Add the gochujang and the milk to the courgettes and stir together well, incorporating the milk into the sauce. Add the ketchup and simmer gently for 5 minutes. By now, the pasta should be just under al dente (if the sauce is taking longer just take the pasta off the heat). Add a scant few tablespoons of the pasta water to the sauce and drain the pasta. Add the sugar snap peas, sour cream and the pasta into the sauce pot and cook on a low heat, tossing and turning the pasta so that it is evenly coated and the sauce clings to the strands. 

To serve, divide evenly into bowls. Garnish with the cheese and the green julienned spring onion. Chopsticks? A fork? I don't know. 

Saturday 3 January 2015

How To Make A Bowl of Health


I don't know about you, but there were some pretty big indulgences this Christmas. Not content with just roasted goose, we also roasted a ham to go on the Christmas table. Boxing Day saw not only the ritualistic bubble & squeak breakfast, fried in goose fat, but also a buffet with lasagne, cottage pie and salt beef. How was I supposed to choose between that lot? I didn't. They all got equal stature on my plate. And if that wasn't enough, we roasted a rib of beef, with some of the most perfect roast potatoes I've achieved yet. There was fish pie, laden with cream and butter. The cheeseboard was not left unhassled. I waddled back home. 

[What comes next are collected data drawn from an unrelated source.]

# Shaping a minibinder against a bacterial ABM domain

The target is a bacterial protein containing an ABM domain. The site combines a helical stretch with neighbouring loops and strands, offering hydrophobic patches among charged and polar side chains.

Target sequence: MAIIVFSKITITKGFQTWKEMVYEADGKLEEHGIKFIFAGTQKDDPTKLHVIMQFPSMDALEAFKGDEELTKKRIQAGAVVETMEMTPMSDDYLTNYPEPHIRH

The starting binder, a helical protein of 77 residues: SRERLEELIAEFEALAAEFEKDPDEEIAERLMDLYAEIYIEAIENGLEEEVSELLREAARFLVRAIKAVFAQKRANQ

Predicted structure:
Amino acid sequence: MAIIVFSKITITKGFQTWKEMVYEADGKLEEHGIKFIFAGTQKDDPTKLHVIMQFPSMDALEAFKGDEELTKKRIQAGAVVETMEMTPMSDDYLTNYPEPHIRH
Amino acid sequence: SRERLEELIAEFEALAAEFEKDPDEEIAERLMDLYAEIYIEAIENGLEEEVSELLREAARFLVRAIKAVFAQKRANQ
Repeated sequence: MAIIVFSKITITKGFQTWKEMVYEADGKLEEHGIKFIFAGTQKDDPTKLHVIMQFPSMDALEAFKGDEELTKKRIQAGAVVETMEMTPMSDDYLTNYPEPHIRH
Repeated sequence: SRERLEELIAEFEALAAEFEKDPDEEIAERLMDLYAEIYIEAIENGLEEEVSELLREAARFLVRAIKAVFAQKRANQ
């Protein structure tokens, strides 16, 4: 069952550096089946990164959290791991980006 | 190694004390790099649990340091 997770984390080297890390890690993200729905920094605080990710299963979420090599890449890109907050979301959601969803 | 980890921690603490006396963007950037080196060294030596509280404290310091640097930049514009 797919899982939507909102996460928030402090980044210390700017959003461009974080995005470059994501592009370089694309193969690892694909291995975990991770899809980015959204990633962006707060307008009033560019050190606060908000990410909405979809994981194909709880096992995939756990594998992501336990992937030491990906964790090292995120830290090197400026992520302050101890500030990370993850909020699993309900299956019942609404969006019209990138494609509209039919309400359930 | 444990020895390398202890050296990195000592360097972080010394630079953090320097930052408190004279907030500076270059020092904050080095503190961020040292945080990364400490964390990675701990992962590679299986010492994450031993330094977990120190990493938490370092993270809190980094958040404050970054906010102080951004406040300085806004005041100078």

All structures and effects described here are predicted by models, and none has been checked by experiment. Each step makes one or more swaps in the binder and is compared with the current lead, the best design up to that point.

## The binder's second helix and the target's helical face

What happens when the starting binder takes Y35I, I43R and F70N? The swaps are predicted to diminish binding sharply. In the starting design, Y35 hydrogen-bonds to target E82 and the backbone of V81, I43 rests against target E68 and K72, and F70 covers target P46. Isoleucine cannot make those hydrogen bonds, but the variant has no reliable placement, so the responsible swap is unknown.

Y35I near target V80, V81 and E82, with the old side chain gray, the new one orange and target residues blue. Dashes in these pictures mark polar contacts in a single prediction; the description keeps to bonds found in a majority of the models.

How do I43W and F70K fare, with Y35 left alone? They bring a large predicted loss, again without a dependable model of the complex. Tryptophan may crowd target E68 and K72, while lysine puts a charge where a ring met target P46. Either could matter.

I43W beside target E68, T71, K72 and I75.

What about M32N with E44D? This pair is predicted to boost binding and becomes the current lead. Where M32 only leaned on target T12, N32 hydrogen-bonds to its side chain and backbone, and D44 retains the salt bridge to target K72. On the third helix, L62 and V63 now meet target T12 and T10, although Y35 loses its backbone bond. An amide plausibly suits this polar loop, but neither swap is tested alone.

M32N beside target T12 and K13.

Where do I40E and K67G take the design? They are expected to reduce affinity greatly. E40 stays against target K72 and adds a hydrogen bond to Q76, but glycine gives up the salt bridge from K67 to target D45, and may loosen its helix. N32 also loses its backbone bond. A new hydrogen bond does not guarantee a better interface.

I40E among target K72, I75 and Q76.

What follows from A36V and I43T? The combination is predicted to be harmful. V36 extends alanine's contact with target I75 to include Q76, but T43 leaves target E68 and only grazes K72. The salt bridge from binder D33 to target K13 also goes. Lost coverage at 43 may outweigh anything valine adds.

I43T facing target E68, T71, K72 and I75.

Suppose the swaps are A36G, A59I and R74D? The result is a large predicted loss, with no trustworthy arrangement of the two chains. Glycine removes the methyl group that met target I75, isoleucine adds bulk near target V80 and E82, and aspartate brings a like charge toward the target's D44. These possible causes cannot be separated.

That sort of thing doesn't come for free, though. Balance is key, and I had some repenting to do. I've been going in for one-bowl-wonders - what, in the US is often referred to as 'buddha bowls', though I'm not entirely sure why. I buy in a load of vegetables, and they can be marinated, roasted, steamed so that no one bowl ever needs to be the same.

- You need a carb or grain base if you're going to keep that hunger at bay. Brown rice has featured heavily, but I've also used glass noodles, quinoa, bulgur wheat, green lentils, or Israeli cous cous (the big sort). Step away from the pasta and the white rice. 

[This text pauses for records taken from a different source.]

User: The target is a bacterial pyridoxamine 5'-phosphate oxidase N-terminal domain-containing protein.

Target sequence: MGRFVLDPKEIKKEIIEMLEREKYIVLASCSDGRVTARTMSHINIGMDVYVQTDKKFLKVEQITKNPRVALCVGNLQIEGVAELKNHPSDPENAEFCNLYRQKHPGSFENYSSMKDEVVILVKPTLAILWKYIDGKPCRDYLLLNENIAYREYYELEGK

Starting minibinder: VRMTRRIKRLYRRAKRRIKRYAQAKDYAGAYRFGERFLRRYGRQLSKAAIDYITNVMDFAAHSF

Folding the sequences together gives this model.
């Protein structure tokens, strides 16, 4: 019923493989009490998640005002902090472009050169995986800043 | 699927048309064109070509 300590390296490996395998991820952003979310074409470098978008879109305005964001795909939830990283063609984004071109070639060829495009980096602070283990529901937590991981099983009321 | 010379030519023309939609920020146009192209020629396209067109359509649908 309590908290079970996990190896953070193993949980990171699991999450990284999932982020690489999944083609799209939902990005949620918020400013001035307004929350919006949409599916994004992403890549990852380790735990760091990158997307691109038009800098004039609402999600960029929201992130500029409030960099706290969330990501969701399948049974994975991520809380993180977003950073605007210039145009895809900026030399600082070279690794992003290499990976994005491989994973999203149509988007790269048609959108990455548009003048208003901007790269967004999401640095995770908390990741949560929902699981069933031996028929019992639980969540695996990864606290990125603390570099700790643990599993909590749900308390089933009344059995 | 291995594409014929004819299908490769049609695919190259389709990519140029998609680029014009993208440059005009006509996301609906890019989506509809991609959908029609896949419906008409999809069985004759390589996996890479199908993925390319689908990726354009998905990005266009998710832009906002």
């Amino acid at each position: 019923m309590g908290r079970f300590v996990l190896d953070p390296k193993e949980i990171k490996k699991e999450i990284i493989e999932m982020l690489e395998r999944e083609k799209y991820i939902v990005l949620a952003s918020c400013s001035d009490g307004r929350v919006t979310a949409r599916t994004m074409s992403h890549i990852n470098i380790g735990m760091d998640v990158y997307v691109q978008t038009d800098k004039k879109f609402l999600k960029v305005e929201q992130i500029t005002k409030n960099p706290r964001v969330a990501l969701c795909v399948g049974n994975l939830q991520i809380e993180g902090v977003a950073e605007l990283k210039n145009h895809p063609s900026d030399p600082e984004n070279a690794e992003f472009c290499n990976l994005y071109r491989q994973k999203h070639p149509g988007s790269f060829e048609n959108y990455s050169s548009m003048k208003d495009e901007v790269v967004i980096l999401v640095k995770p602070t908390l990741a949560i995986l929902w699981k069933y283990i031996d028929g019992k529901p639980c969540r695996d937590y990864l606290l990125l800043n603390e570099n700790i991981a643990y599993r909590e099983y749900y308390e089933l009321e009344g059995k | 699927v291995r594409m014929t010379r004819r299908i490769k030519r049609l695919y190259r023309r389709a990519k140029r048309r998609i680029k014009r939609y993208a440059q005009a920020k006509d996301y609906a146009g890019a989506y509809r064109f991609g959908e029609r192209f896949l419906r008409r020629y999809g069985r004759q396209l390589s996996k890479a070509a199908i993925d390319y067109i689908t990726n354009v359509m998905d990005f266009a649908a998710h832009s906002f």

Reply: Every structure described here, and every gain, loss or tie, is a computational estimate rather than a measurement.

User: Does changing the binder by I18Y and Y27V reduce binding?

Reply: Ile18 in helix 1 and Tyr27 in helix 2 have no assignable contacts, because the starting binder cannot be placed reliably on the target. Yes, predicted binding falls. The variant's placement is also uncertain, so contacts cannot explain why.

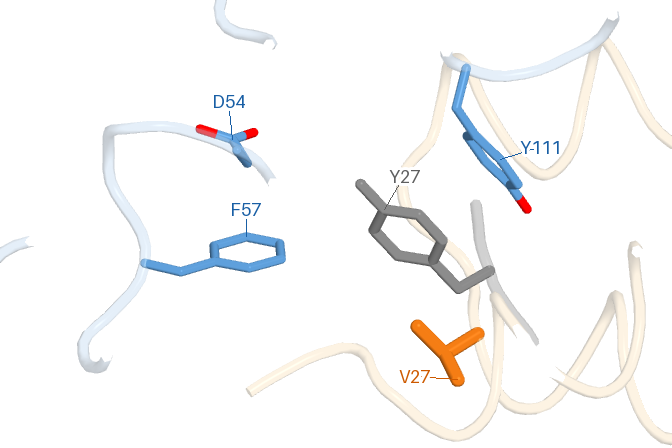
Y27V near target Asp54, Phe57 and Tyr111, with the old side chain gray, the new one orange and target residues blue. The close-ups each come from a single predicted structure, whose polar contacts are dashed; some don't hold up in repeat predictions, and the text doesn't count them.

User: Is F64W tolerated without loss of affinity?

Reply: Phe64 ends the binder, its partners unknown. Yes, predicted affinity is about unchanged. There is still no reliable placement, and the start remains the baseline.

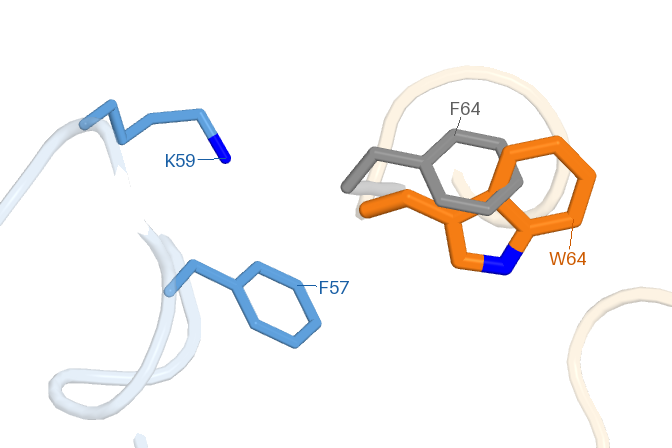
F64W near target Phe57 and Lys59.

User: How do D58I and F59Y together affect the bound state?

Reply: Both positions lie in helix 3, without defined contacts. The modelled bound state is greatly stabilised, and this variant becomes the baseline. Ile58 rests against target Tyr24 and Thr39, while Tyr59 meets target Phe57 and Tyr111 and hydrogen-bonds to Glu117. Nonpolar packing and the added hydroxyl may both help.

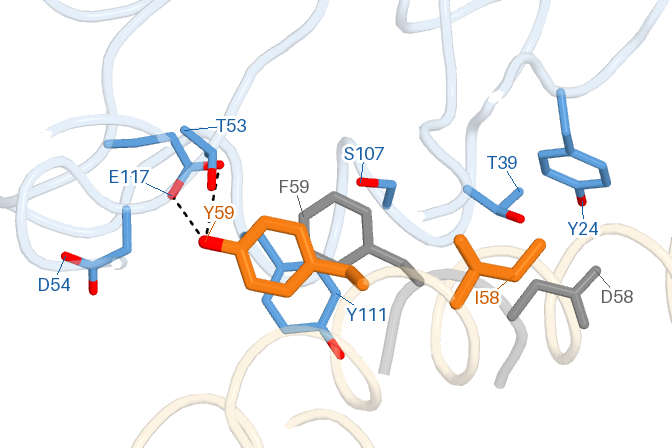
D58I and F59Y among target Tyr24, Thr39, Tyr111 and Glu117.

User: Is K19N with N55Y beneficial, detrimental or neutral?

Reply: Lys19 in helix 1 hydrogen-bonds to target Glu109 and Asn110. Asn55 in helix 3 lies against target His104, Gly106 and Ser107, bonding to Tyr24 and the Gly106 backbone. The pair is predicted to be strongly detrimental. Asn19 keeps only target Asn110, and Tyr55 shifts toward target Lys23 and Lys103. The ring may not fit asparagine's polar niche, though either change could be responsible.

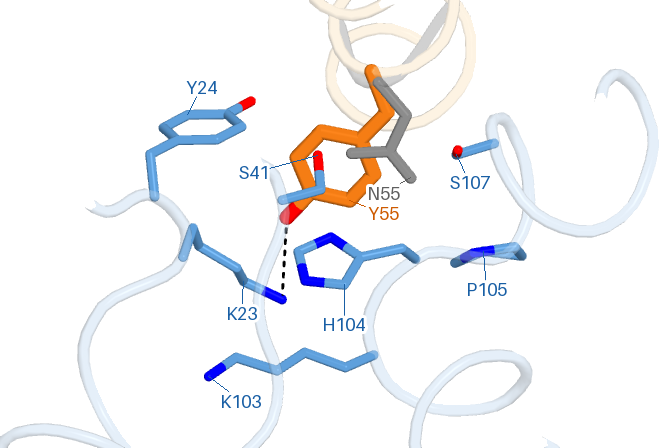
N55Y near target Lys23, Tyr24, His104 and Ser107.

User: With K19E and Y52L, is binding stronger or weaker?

- Vegetables. A combination of steamed, roasted and raw. Use a mix of vegetables in both colour and texture. If you're going to be roasting them, cut up sturdy, fibrous vegetables smaller than vegetables that hold more water so that they cook more quickly. Peppers, courgettes, mushrooms, sweetcorn on the cob, sweet potato, butternut squash, broccoli, cauliflower and kale all benefit from being roasted. Green beans and carrots do well steamed. Cucumber, avocado and diced tomato can be left raw. Brussels sprouts can shredded raw and dressed with lemon juice and olive oil if you're not completely sick of them by now. 

- A sauce - them vegetables need jazzing up, after all. Lemon juice, tahini and garlic. Peanut butter, rice vinegar, soy sauce and sesame oil shaken together with enough water to loosen it. Miso, soy sauce, lemon and oil. Sherry vinegar, extra virgin olive oil, finely diced shallot. Garlic, lime juice, sugar, fish sauce and a little water to loosen. Whizzed up parsley, mint, anchovies and olive oil, with capers stirred through.

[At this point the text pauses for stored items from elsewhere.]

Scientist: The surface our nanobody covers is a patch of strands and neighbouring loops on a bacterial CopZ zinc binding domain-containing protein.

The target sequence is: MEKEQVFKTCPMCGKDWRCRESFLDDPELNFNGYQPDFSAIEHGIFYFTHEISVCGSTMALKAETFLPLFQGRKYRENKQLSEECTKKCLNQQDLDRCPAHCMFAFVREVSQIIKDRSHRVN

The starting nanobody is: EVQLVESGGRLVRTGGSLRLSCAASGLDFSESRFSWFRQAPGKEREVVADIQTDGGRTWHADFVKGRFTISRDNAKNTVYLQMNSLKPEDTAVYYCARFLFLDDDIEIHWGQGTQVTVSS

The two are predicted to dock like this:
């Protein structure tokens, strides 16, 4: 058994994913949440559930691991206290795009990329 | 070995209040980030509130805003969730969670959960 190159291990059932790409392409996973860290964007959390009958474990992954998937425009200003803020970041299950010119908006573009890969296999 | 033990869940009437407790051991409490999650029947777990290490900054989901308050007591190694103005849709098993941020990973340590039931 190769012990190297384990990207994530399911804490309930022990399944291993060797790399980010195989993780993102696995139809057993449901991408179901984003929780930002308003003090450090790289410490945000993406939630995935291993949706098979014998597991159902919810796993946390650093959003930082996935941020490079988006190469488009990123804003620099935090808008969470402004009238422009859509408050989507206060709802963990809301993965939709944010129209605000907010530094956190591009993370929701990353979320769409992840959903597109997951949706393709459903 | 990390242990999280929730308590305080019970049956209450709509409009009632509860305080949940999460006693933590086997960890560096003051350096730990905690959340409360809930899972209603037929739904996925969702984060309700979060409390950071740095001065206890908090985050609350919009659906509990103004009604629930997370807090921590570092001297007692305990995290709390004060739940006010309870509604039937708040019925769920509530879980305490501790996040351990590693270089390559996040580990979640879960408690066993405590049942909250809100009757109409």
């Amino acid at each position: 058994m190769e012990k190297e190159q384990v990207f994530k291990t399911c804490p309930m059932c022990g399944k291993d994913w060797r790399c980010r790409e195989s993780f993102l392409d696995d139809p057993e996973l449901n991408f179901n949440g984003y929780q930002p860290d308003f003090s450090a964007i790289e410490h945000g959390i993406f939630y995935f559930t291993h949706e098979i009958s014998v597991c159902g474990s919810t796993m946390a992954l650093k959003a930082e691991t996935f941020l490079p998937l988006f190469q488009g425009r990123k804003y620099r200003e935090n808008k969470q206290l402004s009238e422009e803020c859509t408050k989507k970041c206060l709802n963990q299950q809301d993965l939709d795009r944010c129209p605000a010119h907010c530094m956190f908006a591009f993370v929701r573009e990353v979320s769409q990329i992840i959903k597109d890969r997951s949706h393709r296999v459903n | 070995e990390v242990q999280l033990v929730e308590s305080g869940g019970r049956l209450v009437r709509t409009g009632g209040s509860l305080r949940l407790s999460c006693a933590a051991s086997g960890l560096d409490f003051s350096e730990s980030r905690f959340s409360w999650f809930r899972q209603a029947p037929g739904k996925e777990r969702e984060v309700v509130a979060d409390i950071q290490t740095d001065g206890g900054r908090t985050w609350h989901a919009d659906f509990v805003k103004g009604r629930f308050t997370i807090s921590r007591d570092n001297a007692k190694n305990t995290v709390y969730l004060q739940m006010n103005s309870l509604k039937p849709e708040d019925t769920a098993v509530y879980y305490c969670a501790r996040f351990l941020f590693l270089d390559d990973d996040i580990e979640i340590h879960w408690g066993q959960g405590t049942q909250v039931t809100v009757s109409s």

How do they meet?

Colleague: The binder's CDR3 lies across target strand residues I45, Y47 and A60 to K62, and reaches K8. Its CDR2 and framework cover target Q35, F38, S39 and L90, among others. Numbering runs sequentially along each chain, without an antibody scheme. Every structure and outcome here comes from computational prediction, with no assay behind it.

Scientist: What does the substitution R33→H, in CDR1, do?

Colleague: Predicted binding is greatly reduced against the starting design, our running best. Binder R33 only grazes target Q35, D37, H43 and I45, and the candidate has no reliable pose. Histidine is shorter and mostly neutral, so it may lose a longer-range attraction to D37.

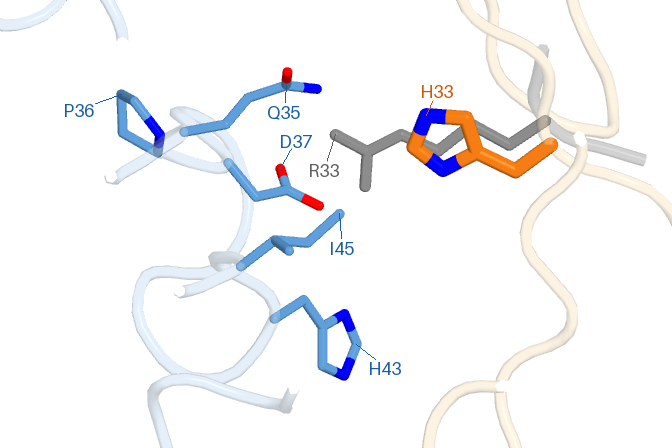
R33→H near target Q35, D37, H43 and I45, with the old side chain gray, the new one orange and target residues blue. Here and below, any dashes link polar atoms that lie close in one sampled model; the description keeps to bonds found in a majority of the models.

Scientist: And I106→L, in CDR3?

- You'll need some protein. Chickpeas, tofu, beans, houmous. Maybe some fish. Tinned fish also works. I laid off the steak and ham and pates for these bowls... 

- A topping to introduce some texture or an additional flavour. Toasted sesame seeds, toasted pumpkin seeds, chopped herbs, chopped up kimchi, a squirt of chilli sauce, that sort of thing.

Enjoy. Give it a week and you can get back to the burgers.